负责粮草辎重统筹的李建成,正在汇报最新的库存和转运情况。
“父亲,潼关前线每日消耗巨大,河东新附之地难出粮秣,全赖太原输送。雀鼠谷道难行,损耗甚巨。长此以往,恐难支撑。”李建成语气沉重。
裴寂捻须道:“唐公,为今之计,或需与二公子商议,暂缓强攻,转为长期围困,以节省消耗,同时全力稳固河东,征收粮赋。

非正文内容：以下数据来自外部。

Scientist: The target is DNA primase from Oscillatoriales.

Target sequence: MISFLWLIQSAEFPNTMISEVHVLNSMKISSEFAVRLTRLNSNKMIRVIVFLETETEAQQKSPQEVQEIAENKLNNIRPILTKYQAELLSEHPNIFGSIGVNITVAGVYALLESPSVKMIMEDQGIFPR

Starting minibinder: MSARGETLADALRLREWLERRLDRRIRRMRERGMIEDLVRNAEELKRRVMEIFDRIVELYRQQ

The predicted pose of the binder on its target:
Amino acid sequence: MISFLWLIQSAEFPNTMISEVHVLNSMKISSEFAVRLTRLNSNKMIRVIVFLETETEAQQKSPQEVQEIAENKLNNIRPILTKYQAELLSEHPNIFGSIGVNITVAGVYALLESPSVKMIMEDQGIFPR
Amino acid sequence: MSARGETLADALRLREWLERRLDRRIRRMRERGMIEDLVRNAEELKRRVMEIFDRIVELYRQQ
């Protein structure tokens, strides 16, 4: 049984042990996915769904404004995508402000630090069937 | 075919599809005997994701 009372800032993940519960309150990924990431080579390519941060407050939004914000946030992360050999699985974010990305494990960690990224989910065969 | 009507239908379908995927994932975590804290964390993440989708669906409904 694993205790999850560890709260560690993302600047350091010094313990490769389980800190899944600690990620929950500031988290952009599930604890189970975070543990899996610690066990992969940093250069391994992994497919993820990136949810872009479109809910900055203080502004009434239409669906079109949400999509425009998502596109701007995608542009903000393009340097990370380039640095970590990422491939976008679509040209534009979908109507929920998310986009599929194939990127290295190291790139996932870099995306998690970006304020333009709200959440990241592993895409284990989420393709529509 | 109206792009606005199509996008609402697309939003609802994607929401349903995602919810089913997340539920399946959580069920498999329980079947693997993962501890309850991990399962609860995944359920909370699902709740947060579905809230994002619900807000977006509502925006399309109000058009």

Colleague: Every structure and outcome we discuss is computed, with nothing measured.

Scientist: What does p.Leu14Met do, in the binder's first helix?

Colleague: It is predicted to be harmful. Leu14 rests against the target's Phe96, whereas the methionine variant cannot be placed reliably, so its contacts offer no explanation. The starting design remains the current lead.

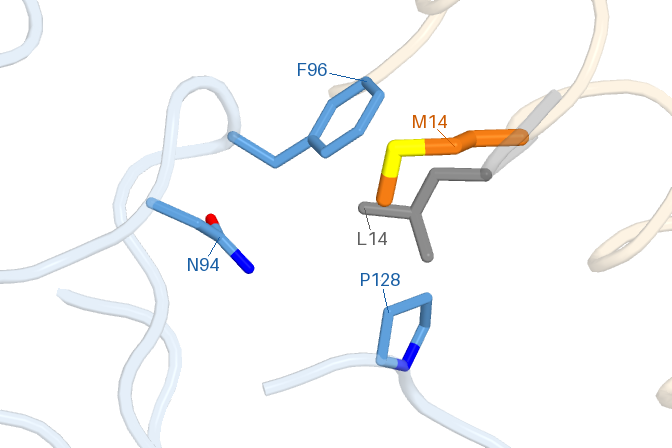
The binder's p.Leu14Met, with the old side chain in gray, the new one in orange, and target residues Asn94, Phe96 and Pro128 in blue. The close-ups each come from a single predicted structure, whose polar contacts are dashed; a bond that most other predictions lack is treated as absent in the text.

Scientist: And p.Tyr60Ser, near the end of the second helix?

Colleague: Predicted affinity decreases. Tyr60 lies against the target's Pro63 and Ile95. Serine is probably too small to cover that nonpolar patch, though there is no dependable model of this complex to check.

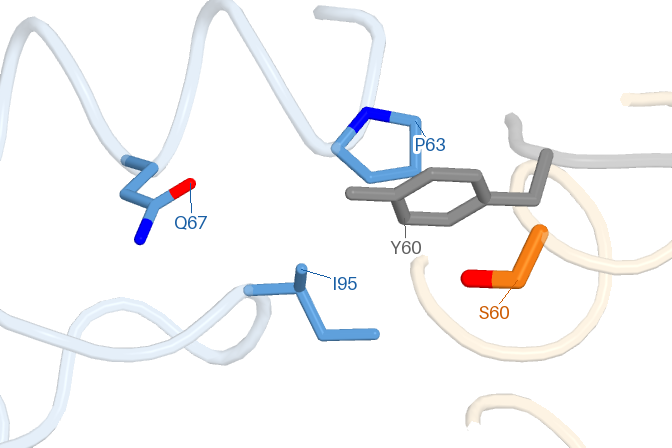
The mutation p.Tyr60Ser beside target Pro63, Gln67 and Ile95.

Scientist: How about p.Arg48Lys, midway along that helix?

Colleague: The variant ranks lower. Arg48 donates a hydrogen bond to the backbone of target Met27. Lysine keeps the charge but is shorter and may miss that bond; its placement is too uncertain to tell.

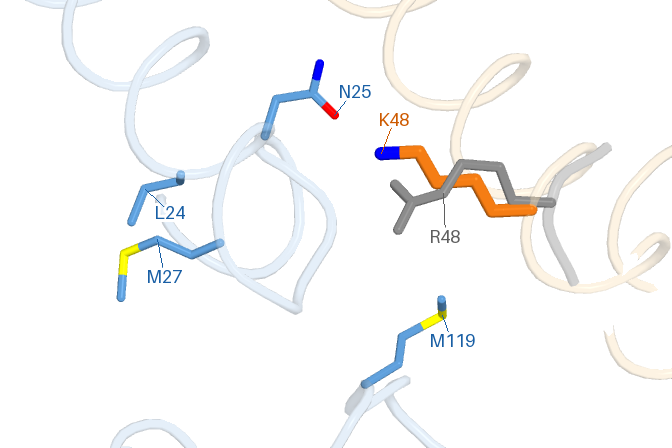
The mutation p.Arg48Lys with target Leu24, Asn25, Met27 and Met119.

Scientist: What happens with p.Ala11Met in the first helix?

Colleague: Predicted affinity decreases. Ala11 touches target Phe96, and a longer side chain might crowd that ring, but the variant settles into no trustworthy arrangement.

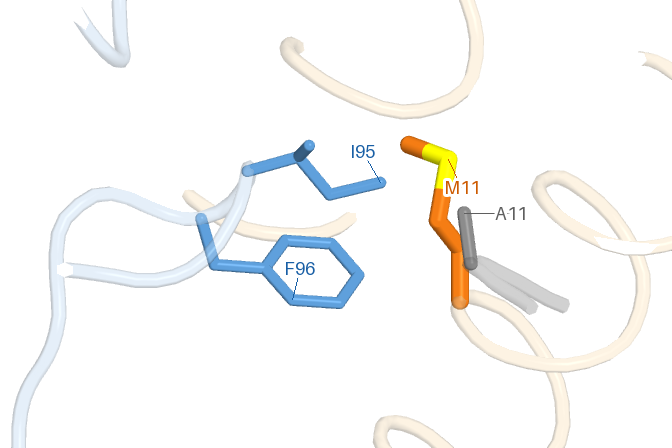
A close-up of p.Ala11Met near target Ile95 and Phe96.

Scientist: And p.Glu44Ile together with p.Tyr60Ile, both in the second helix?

”
“围困?稳固河东?”李渊烦躁道,“樊子盖那老匹夫耗得起,我们耗得起吗?窦建德在河北厉兵秣马,必然是对河东起了觊觎之心!时间拖得越久,他越可能动手!河东若乱,我们便很有可能腹背受敌!”
正说话间,厅外忽然传来一阵急促的脚步声,一名校尉手持急报匆匆而入:“报——唐公!河东急报!河内郡一处转运粮草的驿站遭袭!伤亡数人,存粮被焚!袭击者人数不详,现场...现场遗留有窦建德部的箭矢!”

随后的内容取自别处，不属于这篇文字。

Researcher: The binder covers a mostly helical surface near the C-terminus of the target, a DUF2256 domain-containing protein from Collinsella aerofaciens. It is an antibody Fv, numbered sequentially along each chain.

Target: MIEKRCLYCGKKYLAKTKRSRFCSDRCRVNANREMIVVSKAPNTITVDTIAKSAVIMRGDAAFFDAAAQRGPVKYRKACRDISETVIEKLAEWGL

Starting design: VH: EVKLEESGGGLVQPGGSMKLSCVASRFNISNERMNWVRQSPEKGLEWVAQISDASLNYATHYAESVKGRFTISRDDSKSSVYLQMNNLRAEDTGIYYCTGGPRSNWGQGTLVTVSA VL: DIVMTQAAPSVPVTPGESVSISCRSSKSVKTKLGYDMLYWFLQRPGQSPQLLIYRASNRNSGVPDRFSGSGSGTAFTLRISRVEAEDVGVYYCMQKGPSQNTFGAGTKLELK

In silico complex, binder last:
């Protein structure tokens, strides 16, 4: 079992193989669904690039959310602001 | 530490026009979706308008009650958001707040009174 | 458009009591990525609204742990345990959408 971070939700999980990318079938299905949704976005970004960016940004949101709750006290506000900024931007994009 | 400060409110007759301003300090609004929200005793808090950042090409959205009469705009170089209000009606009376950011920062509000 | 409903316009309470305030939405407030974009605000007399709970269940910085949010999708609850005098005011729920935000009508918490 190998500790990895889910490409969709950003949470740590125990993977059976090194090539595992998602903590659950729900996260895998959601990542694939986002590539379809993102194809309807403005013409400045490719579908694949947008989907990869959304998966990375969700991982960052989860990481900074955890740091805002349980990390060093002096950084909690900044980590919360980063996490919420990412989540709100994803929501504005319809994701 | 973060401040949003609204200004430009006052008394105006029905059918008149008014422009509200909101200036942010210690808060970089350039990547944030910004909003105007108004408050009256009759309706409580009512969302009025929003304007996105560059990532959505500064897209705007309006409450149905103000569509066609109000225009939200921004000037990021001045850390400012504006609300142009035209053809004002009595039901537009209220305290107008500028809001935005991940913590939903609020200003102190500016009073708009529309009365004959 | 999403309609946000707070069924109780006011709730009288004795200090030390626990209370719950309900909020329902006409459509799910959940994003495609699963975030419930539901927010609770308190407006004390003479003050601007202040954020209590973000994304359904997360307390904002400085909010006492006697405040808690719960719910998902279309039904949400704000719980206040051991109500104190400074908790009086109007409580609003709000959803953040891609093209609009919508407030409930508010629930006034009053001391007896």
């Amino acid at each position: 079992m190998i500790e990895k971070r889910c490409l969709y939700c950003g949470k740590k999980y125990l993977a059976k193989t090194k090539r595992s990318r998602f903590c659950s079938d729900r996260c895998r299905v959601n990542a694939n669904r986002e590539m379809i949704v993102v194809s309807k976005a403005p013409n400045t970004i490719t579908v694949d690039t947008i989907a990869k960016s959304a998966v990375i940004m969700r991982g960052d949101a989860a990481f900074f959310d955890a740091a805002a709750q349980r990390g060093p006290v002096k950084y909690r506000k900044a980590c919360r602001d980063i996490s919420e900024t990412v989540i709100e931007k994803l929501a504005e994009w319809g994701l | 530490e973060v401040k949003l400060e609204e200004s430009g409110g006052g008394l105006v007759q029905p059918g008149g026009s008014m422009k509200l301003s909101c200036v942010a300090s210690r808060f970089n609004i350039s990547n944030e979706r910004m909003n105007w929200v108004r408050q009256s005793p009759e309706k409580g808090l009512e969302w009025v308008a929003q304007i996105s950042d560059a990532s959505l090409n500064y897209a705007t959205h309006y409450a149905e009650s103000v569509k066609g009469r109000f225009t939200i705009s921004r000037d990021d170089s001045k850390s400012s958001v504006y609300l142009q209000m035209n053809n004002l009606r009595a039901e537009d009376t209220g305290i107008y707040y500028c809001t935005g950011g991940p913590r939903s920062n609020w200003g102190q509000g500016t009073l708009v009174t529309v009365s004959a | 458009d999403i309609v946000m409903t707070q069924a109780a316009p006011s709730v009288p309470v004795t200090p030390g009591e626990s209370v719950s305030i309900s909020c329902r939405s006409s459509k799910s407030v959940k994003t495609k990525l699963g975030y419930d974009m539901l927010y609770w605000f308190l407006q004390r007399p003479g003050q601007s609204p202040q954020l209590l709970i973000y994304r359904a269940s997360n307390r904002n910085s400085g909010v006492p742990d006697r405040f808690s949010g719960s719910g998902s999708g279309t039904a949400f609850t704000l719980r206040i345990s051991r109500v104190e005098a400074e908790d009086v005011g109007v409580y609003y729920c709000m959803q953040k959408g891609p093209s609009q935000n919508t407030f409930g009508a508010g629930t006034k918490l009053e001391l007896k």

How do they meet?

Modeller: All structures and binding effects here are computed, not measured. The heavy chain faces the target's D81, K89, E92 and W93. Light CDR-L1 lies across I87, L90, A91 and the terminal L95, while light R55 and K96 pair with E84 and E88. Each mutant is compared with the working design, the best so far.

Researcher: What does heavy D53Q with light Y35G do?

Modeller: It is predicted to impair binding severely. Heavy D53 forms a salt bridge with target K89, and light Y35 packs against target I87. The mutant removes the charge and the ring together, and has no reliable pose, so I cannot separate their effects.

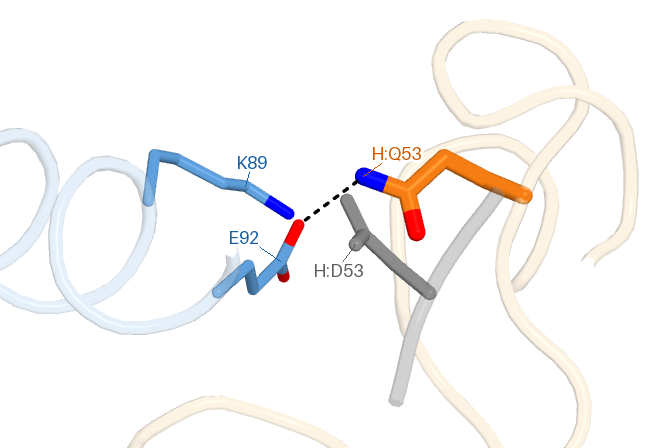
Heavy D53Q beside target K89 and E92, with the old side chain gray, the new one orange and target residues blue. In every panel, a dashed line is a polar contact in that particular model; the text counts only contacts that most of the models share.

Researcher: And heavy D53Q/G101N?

“什么!”李渊霍然起身,接过急报细看,顿时脸色铁青,“窦建德!他果然按捺不住了,只是这手伸得也未免太长了!竟然摸向了河内!”
刘文静微微皱眉,而后道:“唐公息怒!袭击规模不大,未必是窦建德本部人马所为,或是小股流寇假冒...”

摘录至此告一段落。